L’année suivante, en sa qualité de président de l’APEOESP, il a participé aux actions d’activisme à grande échelle à l’origine de la destitution de l’ex-président Fernando Collor de Mello. En 1993, il a quitté son poste de président de l’APEOESP, pour retourner à l’enseignement. Cette année-là, le nombre d’adhérents de l’APEOESP a atteint les 122 000 personnes, dont 70 000 ont participé au processus électoral, à l’occasion des élections les plus importantes de l’histoire de l’organisation.

En 1994, il a été désigné par les enseignants et élu au conseil d’administration national de la CUT. C’est en cette qualité qu’il a présidé la Commission d’Éducation, de Formation professionnelle et des Pensions, et s’est chargé également, en tant que membre du Collectif international de la CUT, des questions afférentes à l’OIT (Organisation internationale du travail) et aux droits de l’homme.

En 1997, il a été élu Secrétaire général national de la CUT, ainsi que membre de la Direction nationale du Parti des travailleurs. Son élection à la Présidence nationale de la CUT a suivi, en 2000, et l’année d’après il a participé à la mise en place du Forum social mondial.

En 2002, il a été le Coordinateur national chargé de la mobilisation, dans le cadre de la campagne qui a débouché sur l’élection de Lula à la présidence, et il a participé également à la coordination de la campagne pour la réélection de ce dernier, en 2006, ainsi qu’à celle pour l’élection de Dilma, en 2010. Depuis 2002, il fait partie du conseil d’administration de l’Institut central de citoyenneté mis en place par le président Lula.

En 2003, il a été élu en tant que Secrétaire général national de la CUT. Entre 2003 et 2012, il a occupé les fonctions de Secrétaire national syndical du Parti des travailleurs. Il a participé, en tant que membre, à la Commission de développement économique et social du gouvernement brésilien, sur désignation du Président Lula.

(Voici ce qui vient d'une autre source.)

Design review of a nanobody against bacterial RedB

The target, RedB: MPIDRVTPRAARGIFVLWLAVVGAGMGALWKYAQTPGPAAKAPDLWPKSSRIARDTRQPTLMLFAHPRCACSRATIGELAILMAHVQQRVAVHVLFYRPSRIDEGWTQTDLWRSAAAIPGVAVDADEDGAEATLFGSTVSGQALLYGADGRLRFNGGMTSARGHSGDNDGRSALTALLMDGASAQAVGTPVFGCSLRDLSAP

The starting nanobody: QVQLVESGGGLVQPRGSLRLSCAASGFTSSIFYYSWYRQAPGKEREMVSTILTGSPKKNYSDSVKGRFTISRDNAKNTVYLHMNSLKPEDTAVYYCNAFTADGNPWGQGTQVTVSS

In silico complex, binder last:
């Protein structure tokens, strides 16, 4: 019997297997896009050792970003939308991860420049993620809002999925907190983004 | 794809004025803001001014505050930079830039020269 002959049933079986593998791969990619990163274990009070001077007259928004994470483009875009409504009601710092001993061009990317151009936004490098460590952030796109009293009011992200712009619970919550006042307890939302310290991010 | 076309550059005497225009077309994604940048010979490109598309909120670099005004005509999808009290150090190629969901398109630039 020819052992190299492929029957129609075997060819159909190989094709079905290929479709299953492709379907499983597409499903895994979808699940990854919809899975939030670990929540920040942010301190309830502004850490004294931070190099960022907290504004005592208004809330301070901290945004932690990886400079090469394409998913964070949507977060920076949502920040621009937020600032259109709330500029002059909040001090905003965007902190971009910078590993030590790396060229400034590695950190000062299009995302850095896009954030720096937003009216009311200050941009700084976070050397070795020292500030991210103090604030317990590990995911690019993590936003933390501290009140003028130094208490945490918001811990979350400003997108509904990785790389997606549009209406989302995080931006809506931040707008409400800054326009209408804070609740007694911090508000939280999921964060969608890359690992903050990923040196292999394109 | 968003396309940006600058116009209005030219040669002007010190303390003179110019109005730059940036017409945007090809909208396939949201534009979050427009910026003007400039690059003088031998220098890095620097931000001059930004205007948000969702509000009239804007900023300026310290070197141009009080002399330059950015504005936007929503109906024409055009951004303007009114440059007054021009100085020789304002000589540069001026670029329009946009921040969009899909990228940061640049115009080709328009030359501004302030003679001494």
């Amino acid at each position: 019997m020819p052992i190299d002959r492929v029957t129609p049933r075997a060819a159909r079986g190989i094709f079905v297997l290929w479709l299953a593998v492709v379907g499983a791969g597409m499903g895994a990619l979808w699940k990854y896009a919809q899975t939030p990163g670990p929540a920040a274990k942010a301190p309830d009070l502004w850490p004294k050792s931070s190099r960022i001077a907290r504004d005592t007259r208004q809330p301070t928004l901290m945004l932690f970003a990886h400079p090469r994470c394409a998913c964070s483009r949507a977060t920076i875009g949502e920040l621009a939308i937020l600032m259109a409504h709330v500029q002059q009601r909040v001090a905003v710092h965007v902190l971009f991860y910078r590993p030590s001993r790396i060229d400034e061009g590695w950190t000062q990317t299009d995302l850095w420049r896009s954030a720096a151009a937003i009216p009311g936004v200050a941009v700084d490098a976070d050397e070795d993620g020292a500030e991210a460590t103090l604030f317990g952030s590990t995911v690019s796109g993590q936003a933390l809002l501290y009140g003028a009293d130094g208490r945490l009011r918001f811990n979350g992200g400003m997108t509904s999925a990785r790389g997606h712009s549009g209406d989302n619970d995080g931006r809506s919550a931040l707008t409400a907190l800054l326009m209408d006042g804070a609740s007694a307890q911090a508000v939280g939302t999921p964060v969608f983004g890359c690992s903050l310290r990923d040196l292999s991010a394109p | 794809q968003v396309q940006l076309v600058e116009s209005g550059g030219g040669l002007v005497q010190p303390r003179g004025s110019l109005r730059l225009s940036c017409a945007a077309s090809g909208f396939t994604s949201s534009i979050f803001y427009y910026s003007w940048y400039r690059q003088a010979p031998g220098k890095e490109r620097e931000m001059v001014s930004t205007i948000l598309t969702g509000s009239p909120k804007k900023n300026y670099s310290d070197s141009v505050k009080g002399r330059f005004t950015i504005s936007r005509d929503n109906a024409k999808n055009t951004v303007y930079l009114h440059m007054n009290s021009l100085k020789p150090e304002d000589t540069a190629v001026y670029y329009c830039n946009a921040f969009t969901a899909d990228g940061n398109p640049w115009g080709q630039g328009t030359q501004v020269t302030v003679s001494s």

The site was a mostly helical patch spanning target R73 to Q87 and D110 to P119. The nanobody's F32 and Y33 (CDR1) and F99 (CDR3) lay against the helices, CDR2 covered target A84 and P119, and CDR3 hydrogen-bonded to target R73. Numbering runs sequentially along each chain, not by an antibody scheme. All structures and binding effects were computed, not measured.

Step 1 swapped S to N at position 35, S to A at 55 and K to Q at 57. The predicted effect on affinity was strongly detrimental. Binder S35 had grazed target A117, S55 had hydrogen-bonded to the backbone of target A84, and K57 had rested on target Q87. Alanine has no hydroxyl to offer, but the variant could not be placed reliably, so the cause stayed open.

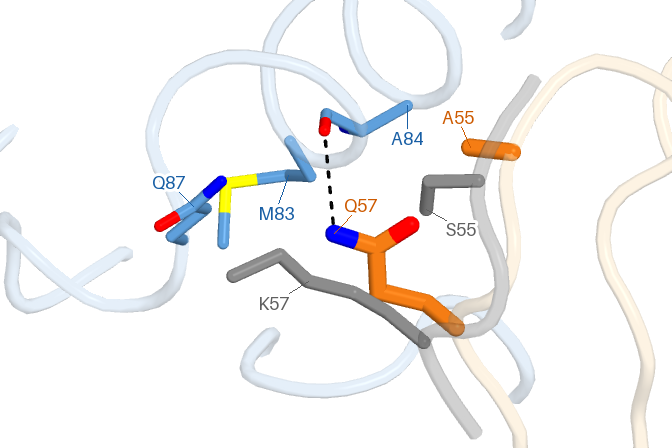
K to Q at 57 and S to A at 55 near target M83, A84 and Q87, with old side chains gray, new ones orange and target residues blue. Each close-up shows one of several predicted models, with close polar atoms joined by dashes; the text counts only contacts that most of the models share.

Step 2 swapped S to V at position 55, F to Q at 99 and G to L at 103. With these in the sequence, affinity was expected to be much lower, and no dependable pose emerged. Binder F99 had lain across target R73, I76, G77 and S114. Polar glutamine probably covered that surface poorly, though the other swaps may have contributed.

De même, il a été nommé en tant que représentant de la CUT au conseil d’administration de la BNDES, la banque nationale de développement économique et social brésilienne.

En 2005, il a servi, une fois de plus, en tant que Président national de la CUT. En 2006, il a été élu Secrétaire chargé des relations internationales, pour être réélu aux mêmes fonctions en 2009 et en 2012. En 2007, il a été désigné en tant que représentant de la CUT aux conseils d’administration de la CSI (Confédération syndicale internationale) et de la CSA (Confédération syndicale des travailleurs et travailleuses des Amériques). Il a également rempli les fonctions de vice-président de la CSI, et en 2014, il a été élu président de cette dernière.